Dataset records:
──────────────────────────────

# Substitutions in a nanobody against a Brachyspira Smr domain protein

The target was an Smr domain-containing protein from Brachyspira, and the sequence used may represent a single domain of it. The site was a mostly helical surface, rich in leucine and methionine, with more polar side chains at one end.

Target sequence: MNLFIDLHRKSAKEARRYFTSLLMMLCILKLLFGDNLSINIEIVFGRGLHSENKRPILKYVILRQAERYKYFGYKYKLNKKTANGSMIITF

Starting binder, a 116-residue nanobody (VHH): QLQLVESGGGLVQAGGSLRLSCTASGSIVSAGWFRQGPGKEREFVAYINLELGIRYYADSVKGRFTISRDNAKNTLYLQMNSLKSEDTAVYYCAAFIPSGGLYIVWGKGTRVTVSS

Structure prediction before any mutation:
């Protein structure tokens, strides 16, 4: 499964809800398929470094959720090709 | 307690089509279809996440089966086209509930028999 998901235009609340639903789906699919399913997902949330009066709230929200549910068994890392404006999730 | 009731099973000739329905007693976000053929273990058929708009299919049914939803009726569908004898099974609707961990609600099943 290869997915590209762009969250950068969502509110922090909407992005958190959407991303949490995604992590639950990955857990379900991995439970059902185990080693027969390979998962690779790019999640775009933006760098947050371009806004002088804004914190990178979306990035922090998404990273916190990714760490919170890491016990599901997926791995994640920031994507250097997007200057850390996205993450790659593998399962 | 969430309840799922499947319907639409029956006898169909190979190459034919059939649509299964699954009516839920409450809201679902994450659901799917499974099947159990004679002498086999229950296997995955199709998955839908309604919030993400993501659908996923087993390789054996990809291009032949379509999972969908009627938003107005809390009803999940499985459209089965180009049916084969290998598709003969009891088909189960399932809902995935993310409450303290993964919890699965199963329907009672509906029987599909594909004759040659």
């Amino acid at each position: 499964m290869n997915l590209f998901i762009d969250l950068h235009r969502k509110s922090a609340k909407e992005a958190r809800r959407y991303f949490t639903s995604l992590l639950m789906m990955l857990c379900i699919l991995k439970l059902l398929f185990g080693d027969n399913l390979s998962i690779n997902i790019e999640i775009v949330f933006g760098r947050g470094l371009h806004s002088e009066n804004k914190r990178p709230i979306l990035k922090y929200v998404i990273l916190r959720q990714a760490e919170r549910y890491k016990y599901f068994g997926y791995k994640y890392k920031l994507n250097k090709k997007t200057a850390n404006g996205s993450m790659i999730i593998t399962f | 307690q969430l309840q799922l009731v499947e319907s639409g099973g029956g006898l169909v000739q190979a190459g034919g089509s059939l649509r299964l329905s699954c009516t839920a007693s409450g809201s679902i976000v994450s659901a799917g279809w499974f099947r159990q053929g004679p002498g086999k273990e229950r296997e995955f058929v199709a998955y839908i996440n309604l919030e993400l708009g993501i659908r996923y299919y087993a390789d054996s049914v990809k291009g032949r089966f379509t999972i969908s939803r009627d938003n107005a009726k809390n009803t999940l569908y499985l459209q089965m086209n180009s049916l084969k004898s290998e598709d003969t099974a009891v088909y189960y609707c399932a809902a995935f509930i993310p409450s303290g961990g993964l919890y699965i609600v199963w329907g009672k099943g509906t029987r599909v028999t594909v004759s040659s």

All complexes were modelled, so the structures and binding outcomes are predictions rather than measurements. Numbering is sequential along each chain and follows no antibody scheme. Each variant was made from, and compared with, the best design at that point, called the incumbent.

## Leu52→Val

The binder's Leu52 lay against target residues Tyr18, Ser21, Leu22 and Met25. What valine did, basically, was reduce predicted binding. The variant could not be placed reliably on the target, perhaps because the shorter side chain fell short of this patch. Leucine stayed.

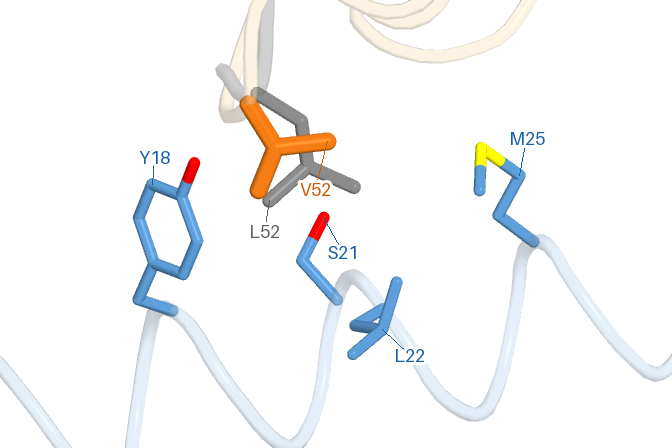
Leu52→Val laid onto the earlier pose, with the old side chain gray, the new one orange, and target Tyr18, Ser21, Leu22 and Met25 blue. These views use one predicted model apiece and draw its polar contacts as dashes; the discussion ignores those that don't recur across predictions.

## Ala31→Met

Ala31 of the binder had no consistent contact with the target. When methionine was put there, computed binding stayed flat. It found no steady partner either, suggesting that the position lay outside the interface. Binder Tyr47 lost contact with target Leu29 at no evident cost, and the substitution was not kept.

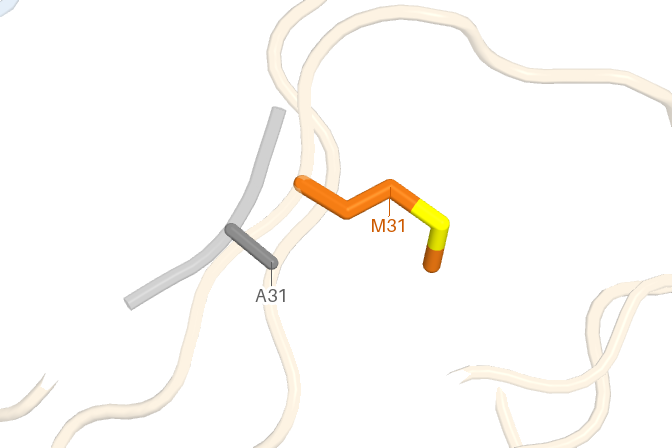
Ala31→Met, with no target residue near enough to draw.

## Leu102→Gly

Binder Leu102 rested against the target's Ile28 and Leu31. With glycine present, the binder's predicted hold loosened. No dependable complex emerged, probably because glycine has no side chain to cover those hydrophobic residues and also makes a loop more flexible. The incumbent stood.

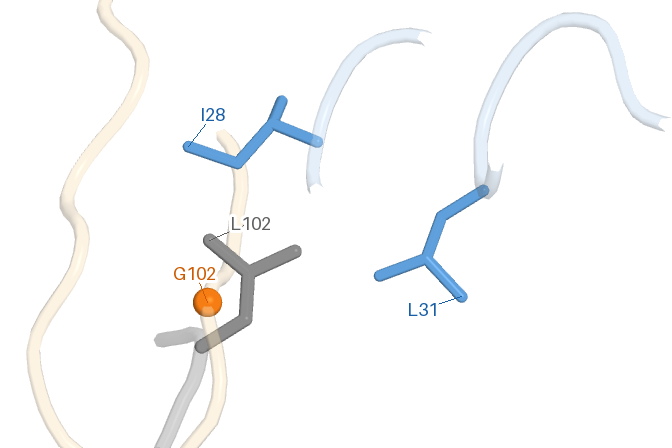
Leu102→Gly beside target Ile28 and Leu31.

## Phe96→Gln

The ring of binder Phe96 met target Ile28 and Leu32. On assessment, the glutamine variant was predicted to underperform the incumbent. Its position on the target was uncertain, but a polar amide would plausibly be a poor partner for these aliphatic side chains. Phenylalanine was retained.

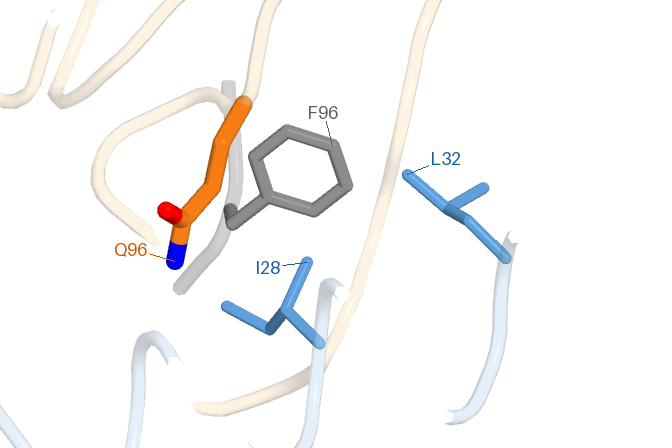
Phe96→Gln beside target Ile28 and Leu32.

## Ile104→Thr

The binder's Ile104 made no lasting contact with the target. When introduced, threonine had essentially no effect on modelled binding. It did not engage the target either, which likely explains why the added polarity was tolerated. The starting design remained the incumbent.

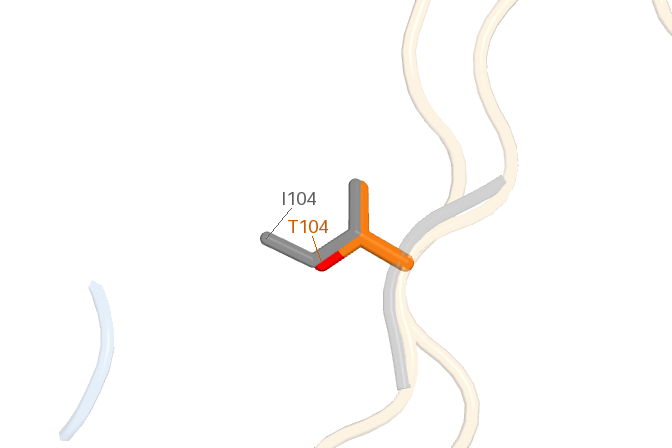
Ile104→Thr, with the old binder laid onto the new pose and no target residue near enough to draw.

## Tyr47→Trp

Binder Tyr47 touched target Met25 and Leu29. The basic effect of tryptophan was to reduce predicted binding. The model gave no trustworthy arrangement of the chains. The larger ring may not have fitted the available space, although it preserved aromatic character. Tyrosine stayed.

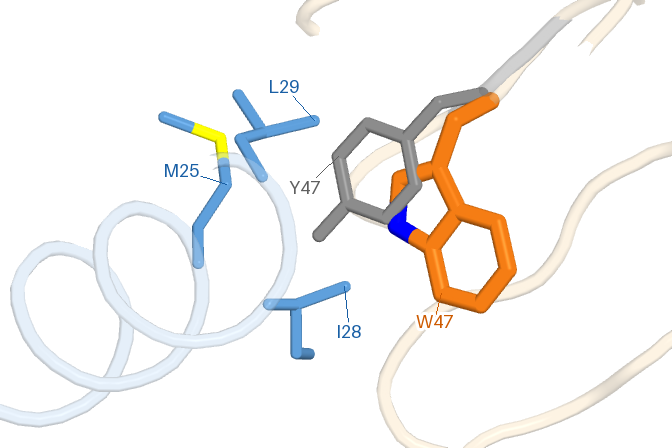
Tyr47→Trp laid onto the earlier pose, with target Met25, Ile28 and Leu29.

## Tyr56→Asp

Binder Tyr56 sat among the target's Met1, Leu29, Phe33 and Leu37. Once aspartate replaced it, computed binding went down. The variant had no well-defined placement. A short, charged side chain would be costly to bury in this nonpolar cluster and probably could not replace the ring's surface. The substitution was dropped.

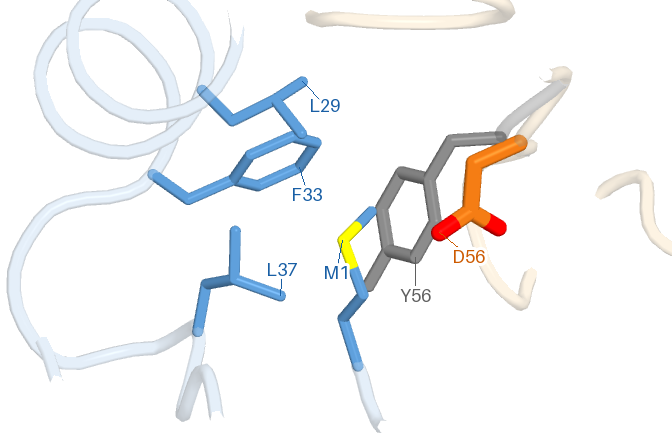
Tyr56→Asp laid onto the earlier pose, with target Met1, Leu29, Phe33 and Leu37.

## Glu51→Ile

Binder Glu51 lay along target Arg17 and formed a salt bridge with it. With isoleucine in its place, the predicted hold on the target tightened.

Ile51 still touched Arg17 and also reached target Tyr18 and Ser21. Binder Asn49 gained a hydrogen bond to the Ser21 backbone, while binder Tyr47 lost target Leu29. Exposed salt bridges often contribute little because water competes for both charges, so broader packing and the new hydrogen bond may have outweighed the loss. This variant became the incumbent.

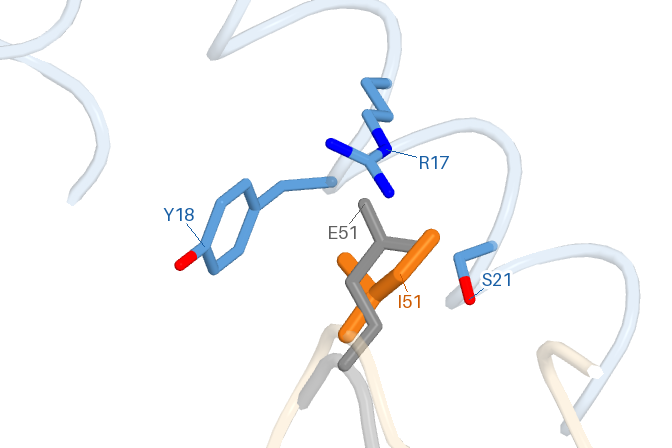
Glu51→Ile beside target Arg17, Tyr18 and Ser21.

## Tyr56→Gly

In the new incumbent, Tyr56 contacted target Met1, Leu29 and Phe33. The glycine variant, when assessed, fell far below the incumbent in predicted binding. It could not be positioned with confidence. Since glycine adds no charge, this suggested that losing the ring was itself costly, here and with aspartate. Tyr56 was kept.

──────────────────────────────

GOAL OF THE EXERCISE:
Above are the records; return them exactly, minus the pictures.

EXERCISE OUTPUT:
# Substitutions in a nanobody against a Brachyspira Smr domain protein

The target was an Smr domain-containing protein from Brachyspira, and the sequence used may represent a single domain of it. The site was a mostly helical surface, rich in leucine and methionine, with more polar side chains at one end.

Target sequence: MNLFIDLHRKSAKEARRYFTSLLMMLCILKLLFGDNLSINIEIVFGRGLHSENKRPILKYVILRQAERYKYFGYKYKLNKKTANGSMIITF

Starting binder, a 116-residue nanobody (VHH): QLQLVESGGGLVQAGGSLRLSCTASGSIVSAGWFRQGPGKEREFVAYINLELGIRYYADSVKGRFTISRDNAKNTLYLQMNSLKSEDTAVYYCAAFIPSGGLYIVWGKGTRVTVSS

Structure prediction before any mutation:
């Protein structure tokens, strides 16, 4: 499964809800398929470094959720090709 | 307690089509279809996440089966086209509930028999 998901235009609340639903789906699919399913997902949330009066709230929200549910068994890392404006999730 | 009731099973000739329905007693976000053929273990058929708009299919049914939803009726569908004898099974609707961990609600099943 290869997915590209762009969250950068969502509110922090909407992005958190959407991303949490995604992590639950990955857990379900991995439970059902185990080693027969390979998962690779790019999640775009933006760098947050371009806004002088804004914190990178979306990035922090998404990273916190990714760490919170890491016990599901997926791995994640920031994507250097997007200057850390996205993450790659593998399962 | 969430309840799922499947319907639409029956006898169909190979190459034919059939649509299964699954009516839920409450809201679902994450659901799917499974099947159990004679002498086999229950296997995955199709998955839908309604919030993400993501659908996923087993390789054996990809291009032949379509999972969908009627938003107005809390009803999940499985459209089965180009049916084969290998598709003969009891088909189960399932809902995935993310409450303290993964919890699965199963329907009672509906029987599909594909004759040659």
């Amino acid at each position: 499964m290869n997915l590209f998901i762009d969250l950068h235009r969502k509110s922090a609340k909407e992005a958190r809800r959407y991303f949490t639903s995604l992590l639950m789906m990955l857990c379900i699919l991995k439970l059902l398929f185990g080693d027969n399913l390979s998962i690779n997902i790019e999640i775009v949330f933006g760098r947050g470094l371009h806004s002088e009066n804004k914190r990178p709230i979306l990035k922090y929200v998404i990273l916190r959720q990714a760490e919170r549910y890491k016990y599901f068994g997926y791995k994640y890392k920031l994507n250097k090709k997007t200057a850390n404006g996205s993450m790659i999730i593998t399962f | 307690q969430l309840q799922l009731v499947e319907s639409g099973g029956g006898l169909v000739q190979a190459g034919g089509s059939l649509r299964l329905s699954c009516t839920a007693s409450g809201s679902i976000v994450s659901a799917g279809w499974f099947r159990q053929g004679p002498g086999k273990e229950r296997e995955f058929v199709a998955y839908i996440n309604l919030e993400l708009g993501i659908r996923y299919y087993a390789d054996s049914v990809k291009g032949r089966f379509t999972i969908s939803r009627d938003n107005a009726k809390n009803t999940l569908y499985l459209q089965m086209n180009s049916l084969k004898s290998e598709d003969t099974a009891v088909y189960y609707c399932a809902a995935f509930i993310p409450s303290g961990g993964l919890y699965i609600v199963w329907g009672k099943g509906t029987r599909v028999t594909v004759s040659s």

All complexes were modelled, so the structures and binding outcomes are predictions rather than measurements. Numbering is sequential along each chain and follows no antibody scheme. Each variant was made from, and compared with, the best design at that point, called the incumbent.

## Leu52→Val

The binder's Leu52 lay against target residues Tyr18, Ser21, Leu22 and Met25. What valine did, basically, was reduce predicted binding. The variant could not be placed reliably on the target, perhaps because the shorter side chain fell short of this patch. Leucine stayed.

Leu52→Val laid onto the earlier pose, with the old side chain gray, the new one orange, and target Tyr18, Ser21, Leu22 and Met25 blue. These views use one predicted model apiece and draw its polar contacts as dashes; the discussion ignores those that don't recur across predictions.

## Ala31→Met

Ala31 of the binder had no consistent contact with the target. When methionine was put there, computed binding stayed flat. It found no steady partner either, suggesting that the position lay outside the interface. Binder Tyr47 lost contact with target Leu29 at no evident cost, and the substitution was not kept.

Ala31→Met, with no target residue near enough to draw.

## Leu102→Gly

Binder Leu102 rested against the target's Ile28 and Leu31. With glycine present, the binder's predicted hold loosened. No dependable complex emerged, probably because glycine has no side chain to cover those hydrophobic residues and also makes a loop more flexible. The incumbent stood.

Leu102→Gly beside target Ile28 and Leu31.

## Phe96→Gln

The ring of binder Phe96 met target Ile28 and Leu32. On assessment, the glutamine variant was predicted to underperform the incumbent. Its position on the target was uncertain, but a polar amide would plausibly be a poor partner for these aliphatic side chains. Phenylalanine was retained.

Phe96→Gln beside target Ile28 and Leu32.

## Ile104→Thr

The binder's Ile104 made no lasting contact with the target. When introduced, threonine had essentially no effect on modelled binding. It did not engage the target either, which likely explains why the added polarity was tolerated. The starting design remained the incumbent.

Ile104→Thr, with the old binder laid onto the new pose and no target residue near enough to draw.

## Tyr47→Trp

Binder Tyr47 touched target Met25 and Leu29. The basic effect of tryptophan was to reduce predicted binding. The model gave no trustworthy arrangement of the chains. The larger ring may not have fitted the available space, although it preserved aromatic character. Tyrosine stayed.

Tyr47→Trp laid onto the earlier pose, with target Met25, Ile28 and Leu29.

## Tyr56→Asp

Binder Tyr56 sat among the target's Met1, Leu29, Phe33 and Leu37. Once aspartate replaced it, computed binding went down. The variant had no well-defined placement. A short, charged side chain would be costly to bury in this nonpolar cluster and probably could not replace the ring's surface. The substitution was dropped.

Tyr56→Asp laid onto the earlier pose, with target Met1, Leu29, Phe33 and Leu37.

## Glu51→Ile

Binder Glu51 lay along target Arg17 and formed a salt bridge with it. With isoleucine in its place, the predicted hold on the target tightened.

Ile51 still touched Arg17 and also reached target Tyr18 and Ser21. Binder Asn49 gained a hydrogen bond to the Ser21 backbone, while binder Tyr47 lost target Leu29. Exposed salt bridges often contribute little because water competes for both charges, so broader packing and the new hydrogen bond may have outweighed the loss. This variant became the incumbent.

Glu51→Ile beside target Arg17, Tyr18 and Ser21.

## Tyr56→Gly

In the new incumbent, Tyr56 contacted target Met1, Leu29 and Phe33. The glycine variant, when assessed, fell far below the incumbent in predicted binding. It could not be positioned with confidence. Since glycine adds no charge, this suggested that losing the ring was itself costly, here and with aspartate. Tyr56 was kept.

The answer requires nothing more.